Department of Mechanical Engineering , University of Hawaii at Manoa , Honolulu , Hawaii 96822 , United States.
Department of Mechanical Engineering , Yonsei University , Seoul 03722 , Republic of Korea.
Nano Lett. 2018 Oct 10;18(10):6392-6396. doi: 10.1021/acs.nanolett.8b02747. Epub 2018 Sep 5.
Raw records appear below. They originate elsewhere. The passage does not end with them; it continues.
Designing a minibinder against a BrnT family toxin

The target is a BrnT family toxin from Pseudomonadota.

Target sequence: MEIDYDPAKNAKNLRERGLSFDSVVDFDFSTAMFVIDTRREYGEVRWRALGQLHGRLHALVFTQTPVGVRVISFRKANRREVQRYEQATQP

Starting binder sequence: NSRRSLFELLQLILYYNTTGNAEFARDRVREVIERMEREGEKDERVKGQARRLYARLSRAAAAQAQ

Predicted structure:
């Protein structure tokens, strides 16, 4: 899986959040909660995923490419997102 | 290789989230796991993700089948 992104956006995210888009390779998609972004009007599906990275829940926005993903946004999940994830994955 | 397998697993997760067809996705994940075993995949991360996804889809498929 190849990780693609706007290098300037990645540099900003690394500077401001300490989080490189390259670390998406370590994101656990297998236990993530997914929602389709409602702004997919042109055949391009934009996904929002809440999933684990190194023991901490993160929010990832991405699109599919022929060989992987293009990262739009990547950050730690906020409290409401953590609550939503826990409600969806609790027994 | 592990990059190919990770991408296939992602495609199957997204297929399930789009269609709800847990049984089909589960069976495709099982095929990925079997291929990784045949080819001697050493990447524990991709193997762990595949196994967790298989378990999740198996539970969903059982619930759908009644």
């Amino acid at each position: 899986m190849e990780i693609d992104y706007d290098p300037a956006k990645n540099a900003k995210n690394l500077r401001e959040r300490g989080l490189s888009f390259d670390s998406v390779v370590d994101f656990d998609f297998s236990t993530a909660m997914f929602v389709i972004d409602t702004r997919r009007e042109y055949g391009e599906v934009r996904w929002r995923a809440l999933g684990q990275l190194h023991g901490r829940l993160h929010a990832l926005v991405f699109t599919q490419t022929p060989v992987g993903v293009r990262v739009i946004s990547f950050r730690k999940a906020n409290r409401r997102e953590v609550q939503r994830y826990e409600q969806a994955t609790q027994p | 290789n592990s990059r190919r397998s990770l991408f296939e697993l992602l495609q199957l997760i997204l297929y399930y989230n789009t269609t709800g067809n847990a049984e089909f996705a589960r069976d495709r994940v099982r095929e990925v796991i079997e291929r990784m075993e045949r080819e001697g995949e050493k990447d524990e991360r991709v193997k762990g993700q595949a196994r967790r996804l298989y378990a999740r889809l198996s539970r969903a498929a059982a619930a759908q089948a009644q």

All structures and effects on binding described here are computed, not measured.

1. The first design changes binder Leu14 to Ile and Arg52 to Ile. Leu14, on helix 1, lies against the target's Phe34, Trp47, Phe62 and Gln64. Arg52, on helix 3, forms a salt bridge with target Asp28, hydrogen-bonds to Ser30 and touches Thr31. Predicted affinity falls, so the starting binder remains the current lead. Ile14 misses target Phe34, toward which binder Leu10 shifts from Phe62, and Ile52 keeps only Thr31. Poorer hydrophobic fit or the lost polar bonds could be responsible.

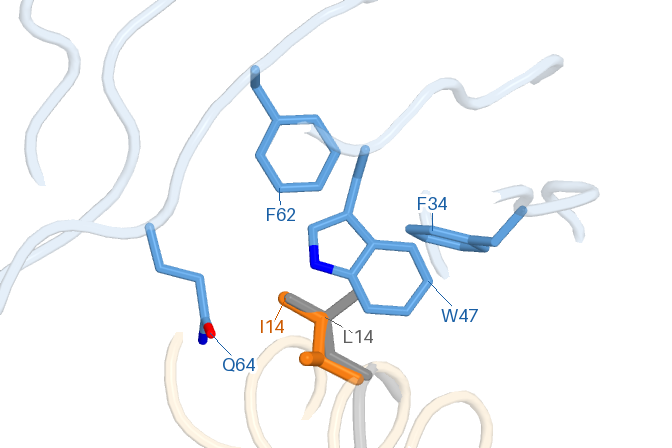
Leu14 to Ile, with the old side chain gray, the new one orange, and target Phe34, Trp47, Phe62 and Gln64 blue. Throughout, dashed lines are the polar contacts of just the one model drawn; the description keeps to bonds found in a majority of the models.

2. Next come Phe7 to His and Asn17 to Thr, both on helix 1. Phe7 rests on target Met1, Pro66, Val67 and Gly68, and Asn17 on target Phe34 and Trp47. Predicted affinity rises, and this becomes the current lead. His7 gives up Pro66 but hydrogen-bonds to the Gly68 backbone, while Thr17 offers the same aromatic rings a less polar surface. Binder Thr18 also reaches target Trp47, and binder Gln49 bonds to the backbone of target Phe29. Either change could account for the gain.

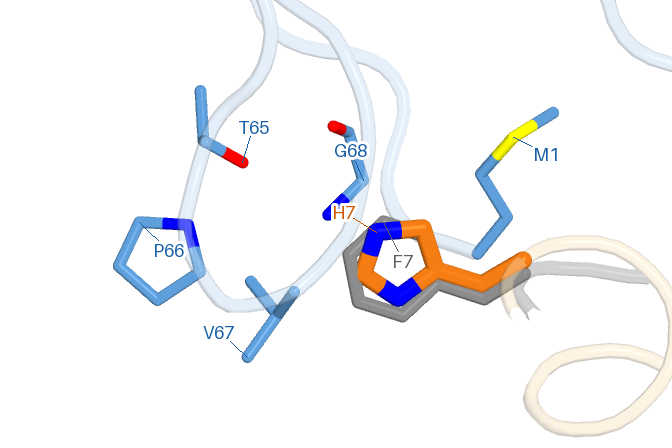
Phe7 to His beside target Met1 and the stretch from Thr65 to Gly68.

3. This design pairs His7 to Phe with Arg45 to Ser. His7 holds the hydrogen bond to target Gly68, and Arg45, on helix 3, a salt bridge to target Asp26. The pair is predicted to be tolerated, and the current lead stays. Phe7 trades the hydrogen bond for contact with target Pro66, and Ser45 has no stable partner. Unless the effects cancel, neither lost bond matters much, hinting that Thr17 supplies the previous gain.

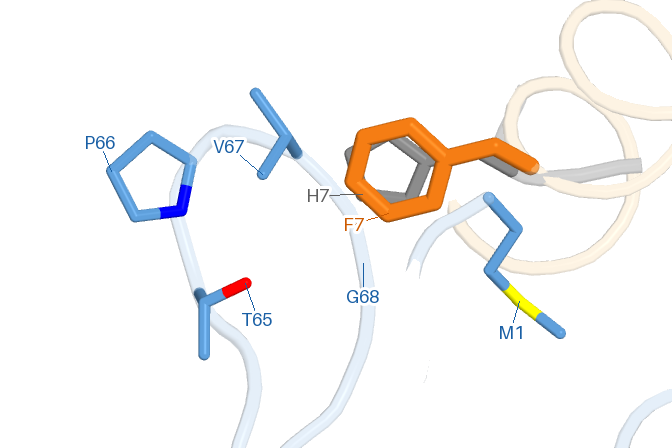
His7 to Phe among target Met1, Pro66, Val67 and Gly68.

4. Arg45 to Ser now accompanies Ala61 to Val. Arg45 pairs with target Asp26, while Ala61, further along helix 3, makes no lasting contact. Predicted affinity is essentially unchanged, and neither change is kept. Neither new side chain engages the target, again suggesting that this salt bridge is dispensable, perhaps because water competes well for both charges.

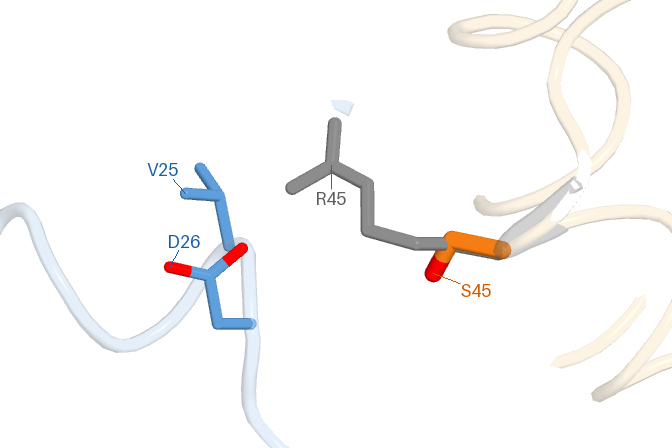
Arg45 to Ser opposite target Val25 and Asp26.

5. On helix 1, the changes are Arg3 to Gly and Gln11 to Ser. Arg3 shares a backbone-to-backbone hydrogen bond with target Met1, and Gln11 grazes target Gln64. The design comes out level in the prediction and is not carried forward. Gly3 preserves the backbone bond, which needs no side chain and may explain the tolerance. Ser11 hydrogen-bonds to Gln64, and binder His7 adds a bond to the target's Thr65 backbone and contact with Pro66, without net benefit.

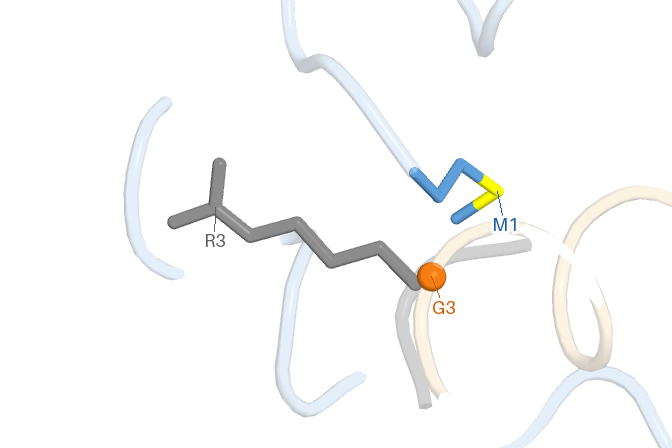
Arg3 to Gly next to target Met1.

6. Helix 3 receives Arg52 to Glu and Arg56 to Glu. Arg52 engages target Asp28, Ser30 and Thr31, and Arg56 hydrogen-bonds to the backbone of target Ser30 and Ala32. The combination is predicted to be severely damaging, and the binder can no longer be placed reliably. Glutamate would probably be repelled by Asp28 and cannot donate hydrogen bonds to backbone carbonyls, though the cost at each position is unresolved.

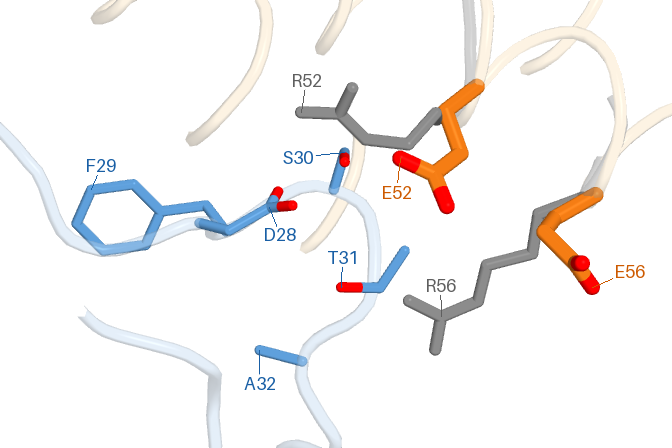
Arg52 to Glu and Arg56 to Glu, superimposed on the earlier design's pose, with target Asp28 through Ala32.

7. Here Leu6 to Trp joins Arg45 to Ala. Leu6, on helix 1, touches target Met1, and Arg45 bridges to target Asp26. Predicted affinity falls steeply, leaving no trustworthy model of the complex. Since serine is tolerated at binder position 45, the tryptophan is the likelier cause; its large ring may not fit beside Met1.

We present a new concept of a structured surface for enhanced boiling heat transfer that is capable of self-adapting to the local thermal conditions. An array of freestanding nanoscale bimorphs, a structure that consists of two adjoining materials with a large thermal expansion mismatch, is able to deform under local temperature change. Such a surface gradually deforms as the nucleate boiling progresses due to the increase in the wall superheat. The deformation caused by the heated surface is shown to be favorable for boiling heat transfer, leading to about 10% of increase in the critical heat flux compared to a regular nanowire surface. A recently developed theoretical model that accounts for the critical instability wavelength of the vapor film and the capillary wicking force successfully describes the critical heat flux enhancement for the nanobimorph surface with a good quantitative agreement.
我们提出了一种新的结构化表面概念,用于增强沸腾换热,该表面能够自适应局部热条件。由两个热膨胀系数相差很大的相邻材料组成的自由支撑的双晶纳米结构能够在局部温度变化下发生变形。由于壁面过热度的增加,随着核沸腾的进行,这种表面会逐渐变形。实验结果表明,受热表面的变形有利于沸腾换热,与常规纳米线表面相比,临界热流密度提高了约 10%。最近提出的一个理论模型考虑了蒸汽膜的临界不稳定性波长和毛细抽吸力,成功地描述了双晶纳米结构表面的临界热流密度增强,具有很好的定量一致性。